▶ WHAT IS REQUIRED:
Hand back the entries exactly as written, minus every picture.

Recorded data
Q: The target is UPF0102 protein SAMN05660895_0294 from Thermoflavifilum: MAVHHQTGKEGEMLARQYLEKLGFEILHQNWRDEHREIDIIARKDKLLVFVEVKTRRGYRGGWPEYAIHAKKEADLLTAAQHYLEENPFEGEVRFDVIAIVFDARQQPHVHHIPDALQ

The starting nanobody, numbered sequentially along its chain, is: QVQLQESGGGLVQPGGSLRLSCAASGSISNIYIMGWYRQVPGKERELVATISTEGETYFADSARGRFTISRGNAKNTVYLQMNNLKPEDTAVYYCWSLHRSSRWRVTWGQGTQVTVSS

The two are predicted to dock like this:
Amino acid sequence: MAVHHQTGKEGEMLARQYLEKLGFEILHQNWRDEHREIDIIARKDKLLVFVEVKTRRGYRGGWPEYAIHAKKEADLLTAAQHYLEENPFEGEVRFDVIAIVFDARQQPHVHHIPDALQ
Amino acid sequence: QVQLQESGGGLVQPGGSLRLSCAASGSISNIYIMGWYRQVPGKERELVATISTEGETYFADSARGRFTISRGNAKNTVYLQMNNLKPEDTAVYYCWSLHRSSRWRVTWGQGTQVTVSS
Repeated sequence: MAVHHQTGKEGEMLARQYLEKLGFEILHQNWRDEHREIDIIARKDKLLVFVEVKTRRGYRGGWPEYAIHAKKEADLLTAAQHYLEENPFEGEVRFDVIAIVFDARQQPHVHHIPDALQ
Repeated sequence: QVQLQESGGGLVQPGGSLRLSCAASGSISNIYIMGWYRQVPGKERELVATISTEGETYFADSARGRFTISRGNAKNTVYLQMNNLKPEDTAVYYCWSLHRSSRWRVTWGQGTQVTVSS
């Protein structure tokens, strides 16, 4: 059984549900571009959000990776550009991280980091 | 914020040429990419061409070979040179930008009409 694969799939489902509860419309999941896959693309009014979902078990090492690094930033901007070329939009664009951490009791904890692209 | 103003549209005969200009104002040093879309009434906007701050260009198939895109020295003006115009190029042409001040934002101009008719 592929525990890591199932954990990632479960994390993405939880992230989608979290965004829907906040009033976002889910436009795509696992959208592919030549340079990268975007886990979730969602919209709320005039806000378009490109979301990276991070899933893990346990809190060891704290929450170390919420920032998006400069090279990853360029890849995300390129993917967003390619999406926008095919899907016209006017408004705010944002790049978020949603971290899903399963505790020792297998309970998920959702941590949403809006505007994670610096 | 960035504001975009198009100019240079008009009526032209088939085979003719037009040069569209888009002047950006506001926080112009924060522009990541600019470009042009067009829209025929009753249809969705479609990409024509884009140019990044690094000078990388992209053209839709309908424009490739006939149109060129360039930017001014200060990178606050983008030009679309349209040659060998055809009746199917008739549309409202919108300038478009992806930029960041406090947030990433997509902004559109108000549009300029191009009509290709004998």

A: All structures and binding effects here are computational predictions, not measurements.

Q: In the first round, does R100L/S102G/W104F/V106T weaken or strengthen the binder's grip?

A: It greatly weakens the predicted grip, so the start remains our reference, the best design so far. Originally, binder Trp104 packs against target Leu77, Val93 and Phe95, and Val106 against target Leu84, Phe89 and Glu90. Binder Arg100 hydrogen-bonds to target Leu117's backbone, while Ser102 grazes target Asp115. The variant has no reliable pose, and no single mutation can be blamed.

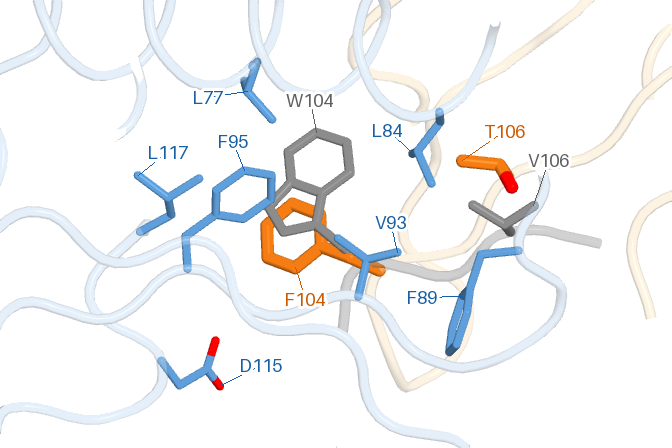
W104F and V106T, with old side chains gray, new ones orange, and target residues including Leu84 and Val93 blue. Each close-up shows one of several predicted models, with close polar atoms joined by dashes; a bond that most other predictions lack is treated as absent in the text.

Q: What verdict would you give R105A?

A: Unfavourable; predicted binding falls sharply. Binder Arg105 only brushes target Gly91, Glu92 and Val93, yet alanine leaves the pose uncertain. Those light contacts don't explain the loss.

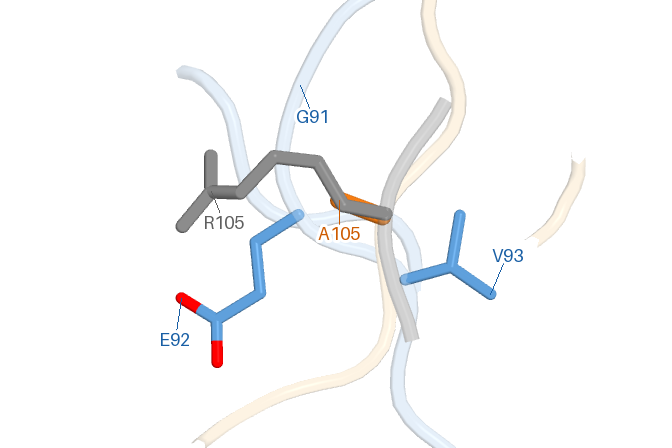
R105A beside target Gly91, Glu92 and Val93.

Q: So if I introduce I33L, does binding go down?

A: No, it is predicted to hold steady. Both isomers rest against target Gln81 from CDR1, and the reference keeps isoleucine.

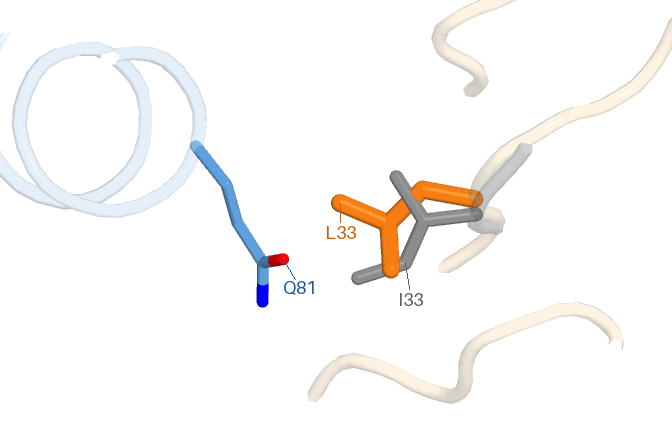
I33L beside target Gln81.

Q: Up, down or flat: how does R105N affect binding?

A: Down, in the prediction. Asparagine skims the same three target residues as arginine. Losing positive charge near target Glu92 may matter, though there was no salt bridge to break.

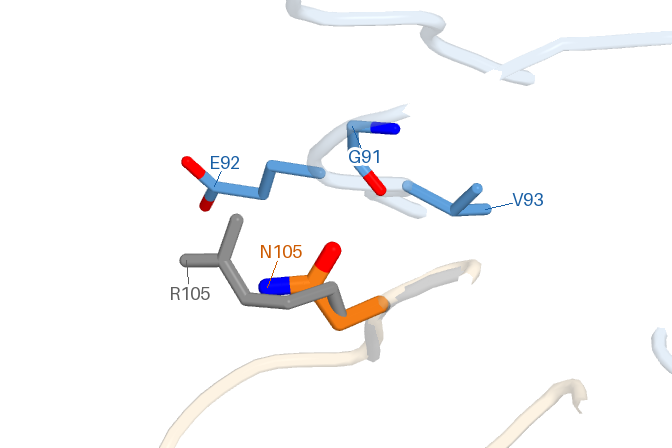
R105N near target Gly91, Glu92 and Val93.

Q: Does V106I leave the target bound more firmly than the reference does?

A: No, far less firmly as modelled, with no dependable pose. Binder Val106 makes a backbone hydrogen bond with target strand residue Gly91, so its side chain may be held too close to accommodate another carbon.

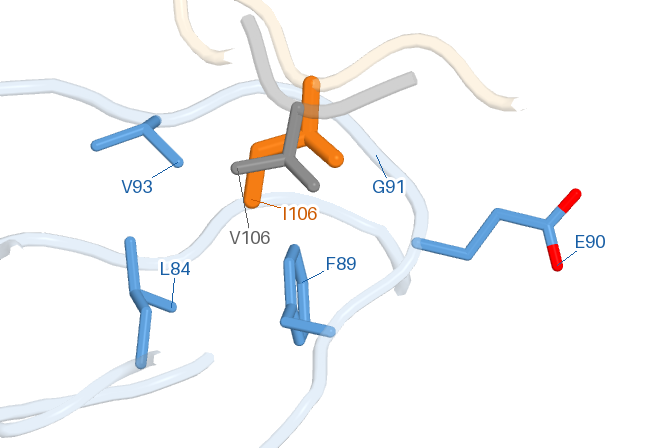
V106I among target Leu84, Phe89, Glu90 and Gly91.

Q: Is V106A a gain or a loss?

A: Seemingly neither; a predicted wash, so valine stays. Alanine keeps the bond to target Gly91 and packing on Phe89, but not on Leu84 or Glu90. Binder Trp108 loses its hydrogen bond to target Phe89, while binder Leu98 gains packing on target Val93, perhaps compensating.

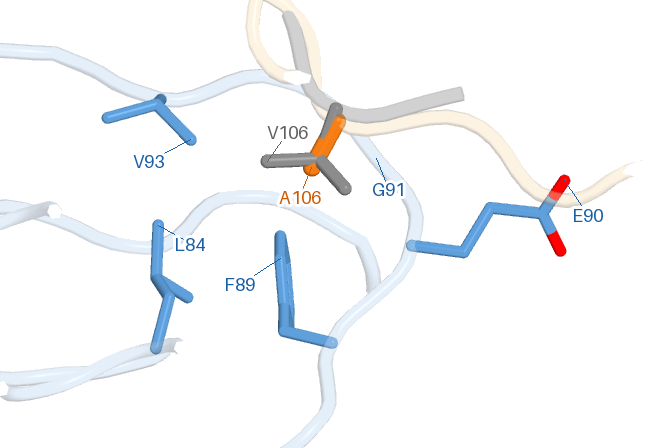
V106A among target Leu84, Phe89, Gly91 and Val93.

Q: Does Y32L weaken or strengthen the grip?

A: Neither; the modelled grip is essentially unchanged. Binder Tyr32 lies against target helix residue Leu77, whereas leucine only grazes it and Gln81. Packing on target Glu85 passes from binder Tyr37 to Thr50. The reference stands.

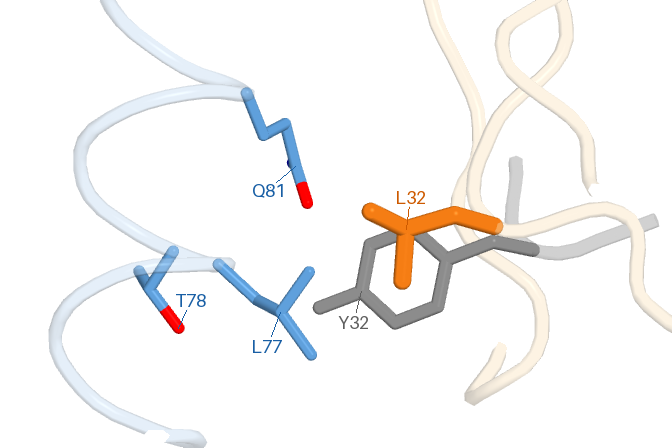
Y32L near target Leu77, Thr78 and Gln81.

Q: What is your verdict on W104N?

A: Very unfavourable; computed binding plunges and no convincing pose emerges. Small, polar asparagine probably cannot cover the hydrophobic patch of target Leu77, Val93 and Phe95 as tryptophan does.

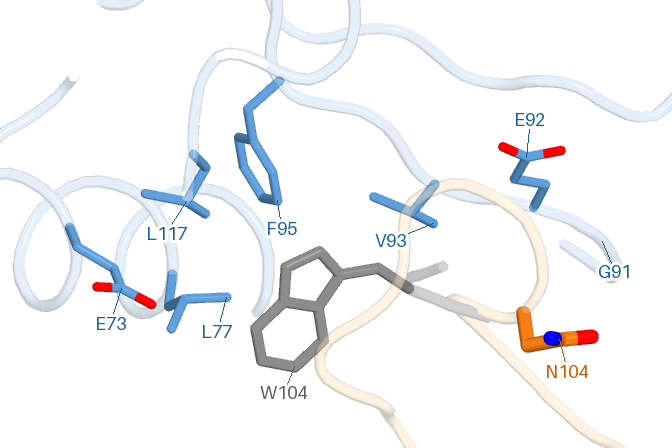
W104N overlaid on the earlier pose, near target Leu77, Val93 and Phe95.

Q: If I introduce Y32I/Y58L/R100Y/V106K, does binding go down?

▶ ANSWER TO THIS PROBLEM:
Q: The target is UPF0102 protein SAMN05660895_0294 from Thermoflavifilum: MAVHHQTGKEGEMLARQYLEKLGFEILHQNWRDEHREIDIIARKDKLLVFVEVKTRRGYRGGWPEYAIHAKKEADLLTAAQHYLEENPFEGEVRFDVIAIVFDARQQPHVHHIPDALQ

The starting nanobody, numbered sequentially along its chain, is: QVQLQESGGGLVQPGGSLRLSCAASGSISNIYIMGWYRQVPGKERELVATISTEGETYFADSARGRFTISRGNAKNTVYLQMNNLKPEDTAVYYCWSLHRSSRWRVTWGQGTQVTVSS

The two are predicted to dock like this:
Amino acid sequence: MAVHHQTGKEGEMLARQYLEKLGFEILHQNWRDEHREIDIIARKDKLLVFVEVKTRRGYRGGWPEYAIHAKKEADLLTAAQHYLEENPFEGEVRFDVIAIVFDARQQPHVHHIPDALQ
Amino acid sequence: QVQLQESGGGLVQPGGSLRLSCAASGSISNIYIMGWYRQVPGKERELVATISTEGETYFADSARGRFTISRGNAKNTVYLQMNNLKPEDTAVYYCWSLHRSSRWRVTWGQGTQVTVSS
Repeated sequence: MAVHHQTGKEGEMLARQYLEKLGFEILHQNWRDEHREIDIIARKDKLLVFVEVKTRRGYRGGWPEYAIHAKKEADLLTAAQHYLEENPFEGEVRFDVIAIVFDARQQPHVHHIPDALQ
Repeated sequence: QVQLQESGGGLVQPGGSLRLSCAASGSISNIYIMGWYRQVPGKERELVATISTEGETYFADSARGRFTISRGNAKNTVYLQMNNLKPEDTAVYYCWSLHRSSRWRVTWGQGTQVTVSS
């Protein structure tokens, strides 16, 4: 059984549900571009959000990776550009991280980091 | 914020040429990419061409070979040179930008009409 694969799939489902509860419309999941896959693309009014979902078990090492690094930033901007070329939009664009951490009791904890692209 | 103003549209005969200009104002040093879309009434906007701050260009198939895109020295003006115009190029042409001040934002101009008719 592929525990890591199932954990990632479960994390993405939880992230989608979290965004829907906040009033976002889910436009795509696992959208592919030549340079990268975007886990979730969602919209709320005039806000378009490109979301990276991070899933893990346990809190060891704290929450170390919420920032998006400069090279990853360029890849995300390129993917967003390619999406926008095919899907016209006017408004705010944002790049978020949603971290899903399963505790020792297998309970998920959702941590949403809006505007994670610096 | 960035504001975009198009100019240079008009009526032209088939085979003719037009040069569209888009002047950006506001926080112009924060522009990541600019470009042009067009829209025929009753249809969705479609990409024509884009140019990044690094000078990388992209053209839709309908424009490739006939149109060129360039930017001014200060990178606050983008030009679309349209040659060998055809009746199917008739549309409202919108300038478009992806930029960041406090947030990433997509902004559109108000549009300029191009009509290709004998």

A: All structures and binding effects here are computational predictions, not measurements.

Q: In the first round, does R100L/S102G/W104F/V106T weaken or strengthen the binder's grip?

A: It greatly weakens the predicted grip, so the start remains our reference, the best design so far. Originally, binder Trp104 packs against target Leu77, Val93 and Phe95, and Val106 against target Leu84, Phe89 and Glu90. Binder Arg100 hydrogen-bonds to target Leu117's backbone, while Ser102 grazes target Asp115. The variant has no reliable pose, and no single mutation can be blamed.

W104F and V106T, with old side chains gray, new ones orange, and target residues including Leu84 and Val93 blue. Each close-up shows one of several predicted models, with close polar atoms joined by dashes; a bond that most other predictions lack is treated as absent in the text.

Q: What verdict would you give R105A?

A: Unfavourable; predicted binding falls sharply. Binder Arg105 only brushes target Gly91, Glu92 and Val93, yet alanine leaves the pose uncertain. Those light contacts don't explain the loss.

R105A beside target Gly91, Glu92 and Val93.

Q: So if I introduce I33L, does binding go down?

A: No, it is predicted to hold steady. Both isomers rest against target Gln81 from CDR1, and the reference keeps isoleucine.

I33L beside target Gln81.

Q: Up, down or flat: how does R105N affect binding?

A: Down, in the prediction. Asparagine skims the same three target residues as arginine. Losing positive charge near target Glu92 may matter, though there was no salt bridge to break.

R105N near target Gly91, Glu92 and Val93.

Q: Does V106I leave the target bound more firmly than the reference does?

A: No, far less firmly as modelled, with no dependable pose. Binder Val106 makes a backbone hydrogen bond with target strand residue Gly91, so its side chain may be held too close to accommodate another carbon.

V106I among target Leu84, Phe89, Glu90 and Gly91.

Q: Is V106A a gain or a loss?

A: Seemingly neither; a predicted wash, so valine stays. Alanine keeps the bond to target Gly91 and packing on Phe89, but not on Leu84 or Glu90. Binder Trp108 loses its hydrogen bond to target Phe89, while binder Leu98 gains packing on target Val93, perhaps compensating.

V106A among target Leu84, Phe89, Gly91 and Val93.

Q: Does Y32L weaken or strengthen the grip?

A: Neither; the modelled grip is essentially unchanged. Binder Tyr32 lies against target helix residue Leu77, whereas leucine only grazes it and Gln81. Packing on target Glu85 passes from binder Tyr37 to Thr50. The reference stands.

Y32L near target Leu77, Thr78 and Gln81.

Q: What is your verdict on W104N?

A: Very unfavourable; computed binding plunges and no convincing pose emerges. Small, polar asparagine probably cannot cover the hydrophobic patch of target Leu77, Val93 and Phe95 as tryptophan does.

W104N overlaid on the earlier pose, near target Leu77, Val93 and Phe95.

Q: If I introduce Y32I/Y58L/R100Y/V106K, does binding go down?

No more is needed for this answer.